La question de la transition était au centre des discussions de la visioconférence des chefs d’État la Cédéao (Communauté des Êtats d’Afrique de l’Ouest) de ce 28 août. Bon point pour la junte après la libération du président renversé : la Cédéao prend acte de la démission d’Ibrahim Boubacar Keïta (IBK). Mais sur la transition, les chefs d’État de la Cédéao demandent aux militaires de revoir leur copie.
Les militaires, qui ont pris le pouvoir à Bamako, demandent en effet deux à trois ans pour la transition afin de terminer le quinquennat du président renversé. La junte malienne veut diriger cette transition avec un gouvernement composé de civils et de militaires.
Or, explique à RFI Jean-Claude Kassi Brou, président de la Commission de la Cédéao : « Il y a une règle au sein de l’institution qui insiste : la transition en cas de coup d’État ne doit pas dépasser douze mois ». Il poursuit : « Une autre règle exige que le président de la transition soit un civil, tout comme le Premier ministre, mais ne soit pas candidat à la présidentielle ».
Sanctions maintenues
Le ton est ferme. En attendant, les sanctions sont maintenues. Jusqu’à nouvel ordre, les frontières de la Cédéao avec le Mali restent fermées et les transactions économiques et financières sont toujours bloquées. Mais appliquer les textes, insiste l’institution sous-régionale, ne signifie pas asphyxier le Mali.
Ces sanctions pourront être levées « progressivement » indique le communiqué final, à condition que les putschistes démontrent leur bonne volonté et s’applique à quitter le pouvoir afin de mettre en place une transition civile. La junte sera jugée sur ses actes et il y aura une évaluation de la situation d’ici le 7 septembre, date du prochain sommet des chefs d’État de la Cédéao à Niamey, au Niger.

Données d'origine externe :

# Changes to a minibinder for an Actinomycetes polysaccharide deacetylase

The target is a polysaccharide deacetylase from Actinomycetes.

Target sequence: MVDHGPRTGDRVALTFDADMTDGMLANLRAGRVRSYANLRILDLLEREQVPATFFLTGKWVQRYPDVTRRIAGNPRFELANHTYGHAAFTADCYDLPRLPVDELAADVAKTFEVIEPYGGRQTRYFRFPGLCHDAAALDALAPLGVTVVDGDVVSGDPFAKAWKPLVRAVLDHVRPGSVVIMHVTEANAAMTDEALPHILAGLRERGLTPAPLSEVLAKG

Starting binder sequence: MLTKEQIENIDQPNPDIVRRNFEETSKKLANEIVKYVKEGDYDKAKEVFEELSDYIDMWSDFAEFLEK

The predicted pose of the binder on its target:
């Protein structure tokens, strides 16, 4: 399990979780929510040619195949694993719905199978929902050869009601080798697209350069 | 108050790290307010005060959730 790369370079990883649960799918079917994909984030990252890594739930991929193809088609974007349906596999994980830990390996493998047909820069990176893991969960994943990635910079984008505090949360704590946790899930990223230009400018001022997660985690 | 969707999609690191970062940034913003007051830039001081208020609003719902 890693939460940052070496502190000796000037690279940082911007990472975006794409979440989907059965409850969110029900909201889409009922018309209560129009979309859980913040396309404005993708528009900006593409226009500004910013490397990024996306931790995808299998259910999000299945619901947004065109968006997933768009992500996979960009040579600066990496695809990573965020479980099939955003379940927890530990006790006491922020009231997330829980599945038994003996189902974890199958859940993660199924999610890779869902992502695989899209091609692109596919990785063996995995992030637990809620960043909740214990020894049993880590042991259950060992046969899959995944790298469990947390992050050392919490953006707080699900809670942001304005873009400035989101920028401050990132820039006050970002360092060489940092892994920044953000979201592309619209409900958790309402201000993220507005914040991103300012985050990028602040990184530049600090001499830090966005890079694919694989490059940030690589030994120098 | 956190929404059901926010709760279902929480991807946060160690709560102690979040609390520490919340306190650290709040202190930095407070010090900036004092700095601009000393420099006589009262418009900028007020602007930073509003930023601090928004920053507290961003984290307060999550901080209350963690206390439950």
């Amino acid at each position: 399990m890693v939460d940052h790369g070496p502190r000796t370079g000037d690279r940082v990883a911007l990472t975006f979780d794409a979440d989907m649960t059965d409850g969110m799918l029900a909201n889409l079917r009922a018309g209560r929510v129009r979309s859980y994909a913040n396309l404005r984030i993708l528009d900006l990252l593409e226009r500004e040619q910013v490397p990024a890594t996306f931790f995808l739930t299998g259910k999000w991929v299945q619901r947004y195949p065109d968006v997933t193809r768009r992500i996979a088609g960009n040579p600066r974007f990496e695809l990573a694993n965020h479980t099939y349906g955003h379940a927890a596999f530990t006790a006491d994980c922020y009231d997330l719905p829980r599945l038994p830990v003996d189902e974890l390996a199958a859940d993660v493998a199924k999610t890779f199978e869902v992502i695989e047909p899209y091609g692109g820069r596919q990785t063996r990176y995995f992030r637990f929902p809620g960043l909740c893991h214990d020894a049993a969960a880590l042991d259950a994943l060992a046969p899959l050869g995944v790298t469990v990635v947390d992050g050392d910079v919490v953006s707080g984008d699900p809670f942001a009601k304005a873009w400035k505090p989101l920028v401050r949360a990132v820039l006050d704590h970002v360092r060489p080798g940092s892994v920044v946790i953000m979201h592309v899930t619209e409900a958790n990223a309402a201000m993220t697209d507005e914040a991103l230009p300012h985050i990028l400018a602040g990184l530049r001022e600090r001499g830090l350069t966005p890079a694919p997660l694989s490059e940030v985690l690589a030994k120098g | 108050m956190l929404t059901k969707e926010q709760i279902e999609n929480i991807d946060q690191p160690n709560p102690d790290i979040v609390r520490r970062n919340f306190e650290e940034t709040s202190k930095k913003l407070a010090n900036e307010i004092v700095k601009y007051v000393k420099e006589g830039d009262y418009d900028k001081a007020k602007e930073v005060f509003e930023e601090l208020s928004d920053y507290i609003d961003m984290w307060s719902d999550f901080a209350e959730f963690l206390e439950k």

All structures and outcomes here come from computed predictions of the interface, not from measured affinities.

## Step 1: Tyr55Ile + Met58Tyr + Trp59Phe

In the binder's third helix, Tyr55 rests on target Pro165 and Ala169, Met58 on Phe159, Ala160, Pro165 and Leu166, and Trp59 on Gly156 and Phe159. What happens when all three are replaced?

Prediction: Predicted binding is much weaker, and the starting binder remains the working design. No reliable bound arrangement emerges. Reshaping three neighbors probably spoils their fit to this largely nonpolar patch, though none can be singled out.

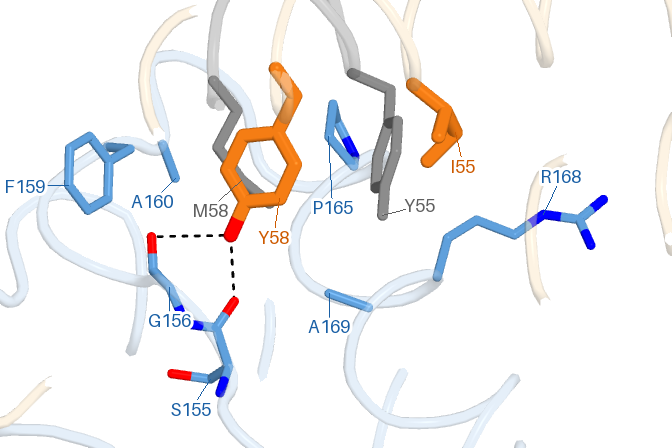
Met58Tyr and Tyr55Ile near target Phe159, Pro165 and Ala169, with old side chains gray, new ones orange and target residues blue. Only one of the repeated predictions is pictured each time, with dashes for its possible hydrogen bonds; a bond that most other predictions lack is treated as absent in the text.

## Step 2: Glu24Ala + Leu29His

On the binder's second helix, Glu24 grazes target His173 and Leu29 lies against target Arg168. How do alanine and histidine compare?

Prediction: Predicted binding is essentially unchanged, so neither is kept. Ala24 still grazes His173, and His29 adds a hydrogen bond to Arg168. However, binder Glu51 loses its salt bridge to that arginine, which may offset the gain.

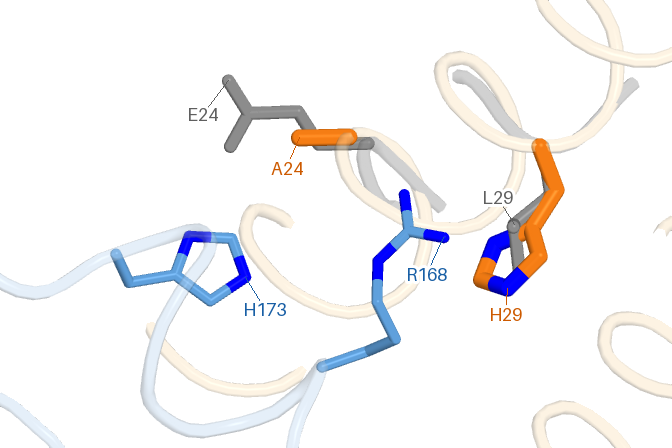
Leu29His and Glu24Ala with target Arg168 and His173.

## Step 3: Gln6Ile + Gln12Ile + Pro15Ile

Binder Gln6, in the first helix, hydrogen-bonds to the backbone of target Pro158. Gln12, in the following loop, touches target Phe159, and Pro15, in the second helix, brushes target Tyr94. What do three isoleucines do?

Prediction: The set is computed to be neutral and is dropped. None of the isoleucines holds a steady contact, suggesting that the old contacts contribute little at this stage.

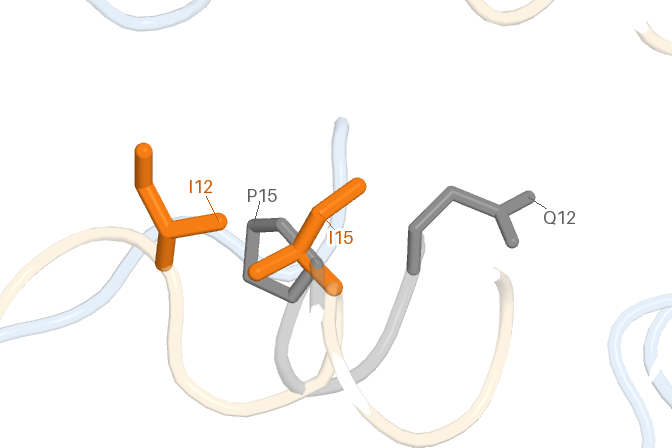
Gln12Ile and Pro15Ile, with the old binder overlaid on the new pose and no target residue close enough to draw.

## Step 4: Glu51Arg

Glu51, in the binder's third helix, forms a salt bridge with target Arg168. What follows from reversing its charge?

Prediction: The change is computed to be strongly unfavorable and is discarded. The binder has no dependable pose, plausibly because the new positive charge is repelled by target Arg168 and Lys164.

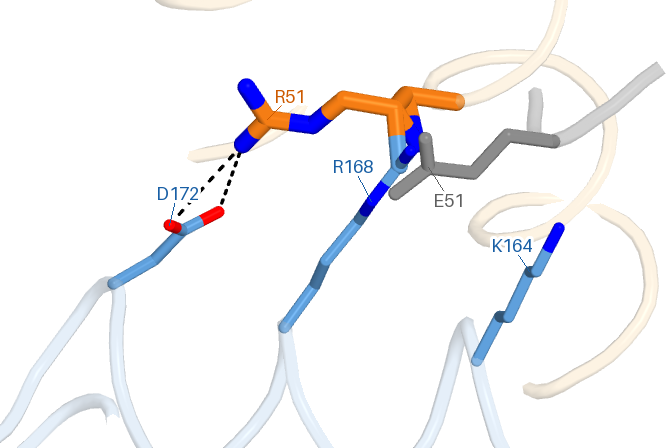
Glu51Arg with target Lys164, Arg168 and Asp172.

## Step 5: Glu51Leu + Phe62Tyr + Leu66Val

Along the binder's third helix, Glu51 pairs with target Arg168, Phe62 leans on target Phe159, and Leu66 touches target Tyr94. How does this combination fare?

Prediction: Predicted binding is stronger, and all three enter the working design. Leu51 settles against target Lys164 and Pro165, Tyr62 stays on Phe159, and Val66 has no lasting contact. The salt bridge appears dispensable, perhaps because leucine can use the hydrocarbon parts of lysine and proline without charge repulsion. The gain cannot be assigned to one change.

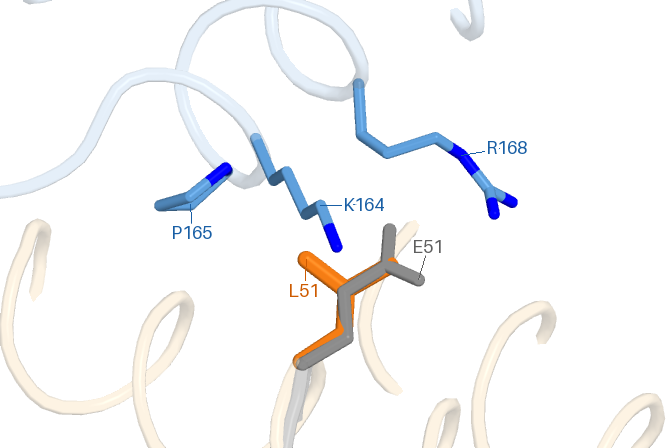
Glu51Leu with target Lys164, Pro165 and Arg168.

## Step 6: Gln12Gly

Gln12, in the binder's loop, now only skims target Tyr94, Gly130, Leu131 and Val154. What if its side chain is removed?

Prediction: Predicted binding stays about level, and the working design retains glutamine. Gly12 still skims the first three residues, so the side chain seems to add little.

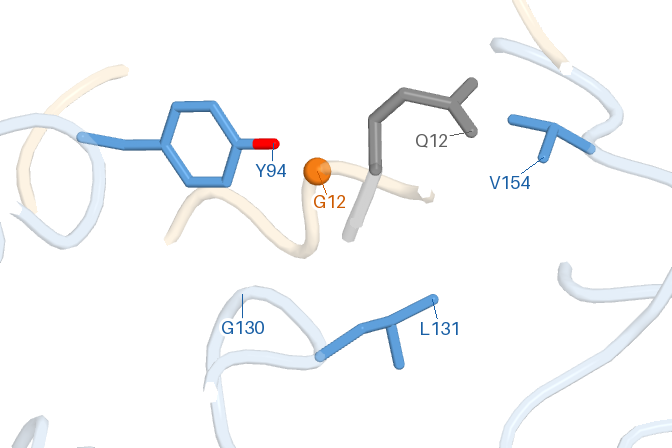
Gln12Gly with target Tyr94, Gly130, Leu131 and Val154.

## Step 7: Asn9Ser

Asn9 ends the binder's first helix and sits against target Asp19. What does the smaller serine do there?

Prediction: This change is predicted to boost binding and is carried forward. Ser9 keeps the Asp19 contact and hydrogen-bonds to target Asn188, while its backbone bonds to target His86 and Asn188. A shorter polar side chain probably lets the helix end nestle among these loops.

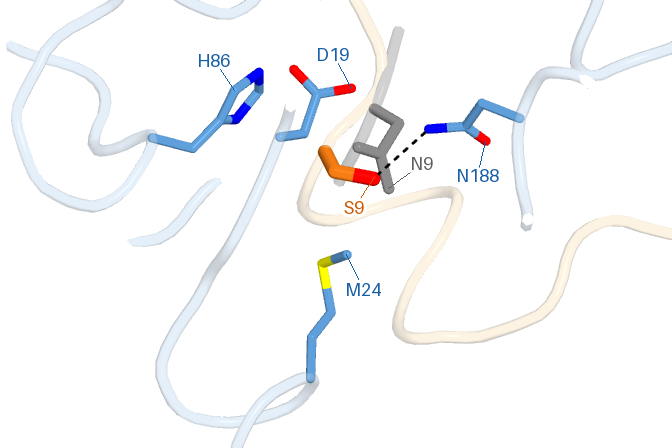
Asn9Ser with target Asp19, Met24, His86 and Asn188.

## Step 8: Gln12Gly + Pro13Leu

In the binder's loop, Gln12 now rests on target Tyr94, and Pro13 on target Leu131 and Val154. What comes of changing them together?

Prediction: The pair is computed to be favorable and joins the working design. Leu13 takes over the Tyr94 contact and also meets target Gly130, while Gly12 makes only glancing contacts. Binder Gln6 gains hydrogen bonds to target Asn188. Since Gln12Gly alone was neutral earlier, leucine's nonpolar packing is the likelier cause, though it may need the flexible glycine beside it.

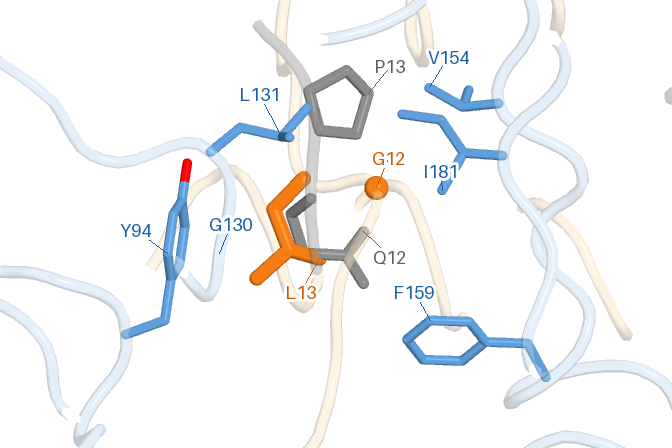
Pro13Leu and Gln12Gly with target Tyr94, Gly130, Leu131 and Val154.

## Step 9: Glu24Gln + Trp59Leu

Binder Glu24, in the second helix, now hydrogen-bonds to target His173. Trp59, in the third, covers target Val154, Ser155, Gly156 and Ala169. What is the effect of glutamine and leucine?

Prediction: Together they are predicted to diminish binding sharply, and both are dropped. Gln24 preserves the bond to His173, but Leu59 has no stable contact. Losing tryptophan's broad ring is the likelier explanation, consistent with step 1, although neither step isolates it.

La junte donnera sa position samedi
Les militaires n’ont pas donc obtenu gain de cause. Ils souhaitaient pourtant la levée des mesures de la Cédéao et avaient renouvelé leur demande à plusieurs reprises. A la position très ferme de l’institution, le Comité pour le salut du peuple a eu pour seul commentaire vendredi soir : « On est en train d’analyser. » La junte rendra sa position publique ce samedi. Une nuit entière n’est pas de trop pour fixer un cap après avoir pris connaissance des exigences de la Cédéao.

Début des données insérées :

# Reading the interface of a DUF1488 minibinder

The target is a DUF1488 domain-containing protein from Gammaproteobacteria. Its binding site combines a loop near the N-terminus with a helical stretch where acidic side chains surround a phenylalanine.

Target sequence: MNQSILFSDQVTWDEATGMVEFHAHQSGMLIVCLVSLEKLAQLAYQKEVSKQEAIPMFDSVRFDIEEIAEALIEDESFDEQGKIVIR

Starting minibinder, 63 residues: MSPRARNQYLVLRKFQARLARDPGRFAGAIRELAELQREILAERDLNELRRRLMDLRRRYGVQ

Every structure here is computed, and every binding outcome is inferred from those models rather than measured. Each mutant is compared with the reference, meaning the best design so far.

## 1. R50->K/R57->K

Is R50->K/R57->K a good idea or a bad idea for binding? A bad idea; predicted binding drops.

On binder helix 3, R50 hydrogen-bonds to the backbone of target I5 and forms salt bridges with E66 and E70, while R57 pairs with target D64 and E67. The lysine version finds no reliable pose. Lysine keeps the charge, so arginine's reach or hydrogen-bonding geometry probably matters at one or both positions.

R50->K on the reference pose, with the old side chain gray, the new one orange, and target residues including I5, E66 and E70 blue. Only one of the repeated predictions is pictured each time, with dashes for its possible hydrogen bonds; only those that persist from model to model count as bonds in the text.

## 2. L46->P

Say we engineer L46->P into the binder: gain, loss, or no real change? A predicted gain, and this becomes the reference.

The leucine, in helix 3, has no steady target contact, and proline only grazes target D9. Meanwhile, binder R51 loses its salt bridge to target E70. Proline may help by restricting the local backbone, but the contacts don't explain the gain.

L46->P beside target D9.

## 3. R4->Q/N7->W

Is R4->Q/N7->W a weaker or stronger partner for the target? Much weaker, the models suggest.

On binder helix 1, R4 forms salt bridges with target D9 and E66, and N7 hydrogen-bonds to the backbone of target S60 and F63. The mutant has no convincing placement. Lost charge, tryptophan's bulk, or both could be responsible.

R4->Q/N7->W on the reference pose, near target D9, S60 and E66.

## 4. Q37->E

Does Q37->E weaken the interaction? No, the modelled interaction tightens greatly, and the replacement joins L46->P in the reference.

Le CNSP convie ce matin toutes les forces vives maliennes pour, justement, « échanger sur la mise en place de la transition. » Organisations de la société civile, partis politiques de l’opposition comme de la majorité du président renversé Ibrahim Boubacar Keita, mais aussi « partis politiques du centre » et « non alignés ». Les mouvements signataires de l’accord de paix conclu en 2015 entre le gouvernement malien et les groupes armés du nord du Mali sont également conviés.

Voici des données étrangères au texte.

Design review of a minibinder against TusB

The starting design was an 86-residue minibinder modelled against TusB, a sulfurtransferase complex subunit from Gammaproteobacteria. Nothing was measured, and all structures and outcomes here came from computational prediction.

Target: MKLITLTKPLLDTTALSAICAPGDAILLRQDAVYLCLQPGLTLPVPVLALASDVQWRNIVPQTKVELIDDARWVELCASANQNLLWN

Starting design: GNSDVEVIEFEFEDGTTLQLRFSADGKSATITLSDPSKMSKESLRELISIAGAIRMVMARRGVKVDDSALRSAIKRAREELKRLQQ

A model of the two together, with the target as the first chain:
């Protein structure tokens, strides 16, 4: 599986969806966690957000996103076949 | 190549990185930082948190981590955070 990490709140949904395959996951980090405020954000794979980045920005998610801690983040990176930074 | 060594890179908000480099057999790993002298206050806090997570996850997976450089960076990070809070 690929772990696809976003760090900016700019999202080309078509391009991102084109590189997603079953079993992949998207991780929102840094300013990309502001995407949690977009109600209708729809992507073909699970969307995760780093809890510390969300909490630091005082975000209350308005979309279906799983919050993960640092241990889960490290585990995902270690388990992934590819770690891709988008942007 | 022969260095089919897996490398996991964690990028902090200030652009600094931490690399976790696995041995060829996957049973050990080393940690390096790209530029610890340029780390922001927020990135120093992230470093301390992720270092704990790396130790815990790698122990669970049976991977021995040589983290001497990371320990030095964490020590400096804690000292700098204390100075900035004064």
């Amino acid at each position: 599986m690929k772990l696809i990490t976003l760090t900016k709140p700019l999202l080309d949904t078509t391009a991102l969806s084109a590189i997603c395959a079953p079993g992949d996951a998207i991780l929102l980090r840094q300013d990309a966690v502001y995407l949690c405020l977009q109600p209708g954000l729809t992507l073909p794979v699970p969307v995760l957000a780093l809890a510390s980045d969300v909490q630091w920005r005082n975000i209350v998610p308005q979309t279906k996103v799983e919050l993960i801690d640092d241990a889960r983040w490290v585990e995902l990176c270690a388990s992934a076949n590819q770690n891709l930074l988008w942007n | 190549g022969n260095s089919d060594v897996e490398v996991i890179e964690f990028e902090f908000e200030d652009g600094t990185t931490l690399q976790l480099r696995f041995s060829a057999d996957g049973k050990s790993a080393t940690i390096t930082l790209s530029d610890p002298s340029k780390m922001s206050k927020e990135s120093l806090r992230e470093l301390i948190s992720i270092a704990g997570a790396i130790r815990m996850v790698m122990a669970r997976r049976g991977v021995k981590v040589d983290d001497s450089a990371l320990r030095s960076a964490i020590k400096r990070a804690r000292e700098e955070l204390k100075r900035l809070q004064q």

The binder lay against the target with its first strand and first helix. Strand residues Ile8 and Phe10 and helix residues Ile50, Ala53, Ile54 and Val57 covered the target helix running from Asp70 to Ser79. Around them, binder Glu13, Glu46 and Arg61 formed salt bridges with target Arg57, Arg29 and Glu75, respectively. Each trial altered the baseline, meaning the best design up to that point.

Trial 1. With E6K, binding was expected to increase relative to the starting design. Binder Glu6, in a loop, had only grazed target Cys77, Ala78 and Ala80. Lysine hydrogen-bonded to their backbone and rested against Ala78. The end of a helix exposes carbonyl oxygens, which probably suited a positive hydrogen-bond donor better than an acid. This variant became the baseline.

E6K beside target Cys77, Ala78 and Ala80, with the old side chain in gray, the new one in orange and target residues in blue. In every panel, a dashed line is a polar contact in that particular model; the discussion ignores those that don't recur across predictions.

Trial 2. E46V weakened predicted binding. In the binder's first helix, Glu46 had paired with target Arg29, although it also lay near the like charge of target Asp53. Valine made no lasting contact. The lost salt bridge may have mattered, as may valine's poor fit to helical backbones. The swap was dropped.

Les conséquences des sanctions
À court terme, ces sanctions pourraient empêcher le paiement des fonctionnaires qui est déjà en retard, précise l’économiste Étienne Fakaba Sissoko. À long terme, elles pourraient entrainer une récession de l’économie malienne, déjà en difficulté à cause de la crise du coronavirus. Avant le coup d’État, les prévisions de croissance étaient passées d’environ 5% à moins de 1%.
Beaucoup s’inquiètent donc de l’impact de ces sanctions sur les Maliens. Mais Jean-Claude Kassi Brou assure que « les chefs d’Etat ont pris des mesures pour alléger l’impact de ces sanctions sur les populations ». Les denrées de première nécessité, les médicaments et les équipements nécessaires à la lutte contre la pandémie, les produits pétroliers et l’électricité ont été exclus de ce champ de ces sanctions, explique le président de la Commission de la Cédéao. Cela afin d’« éviter de mettre une pression trop fort sur la population ».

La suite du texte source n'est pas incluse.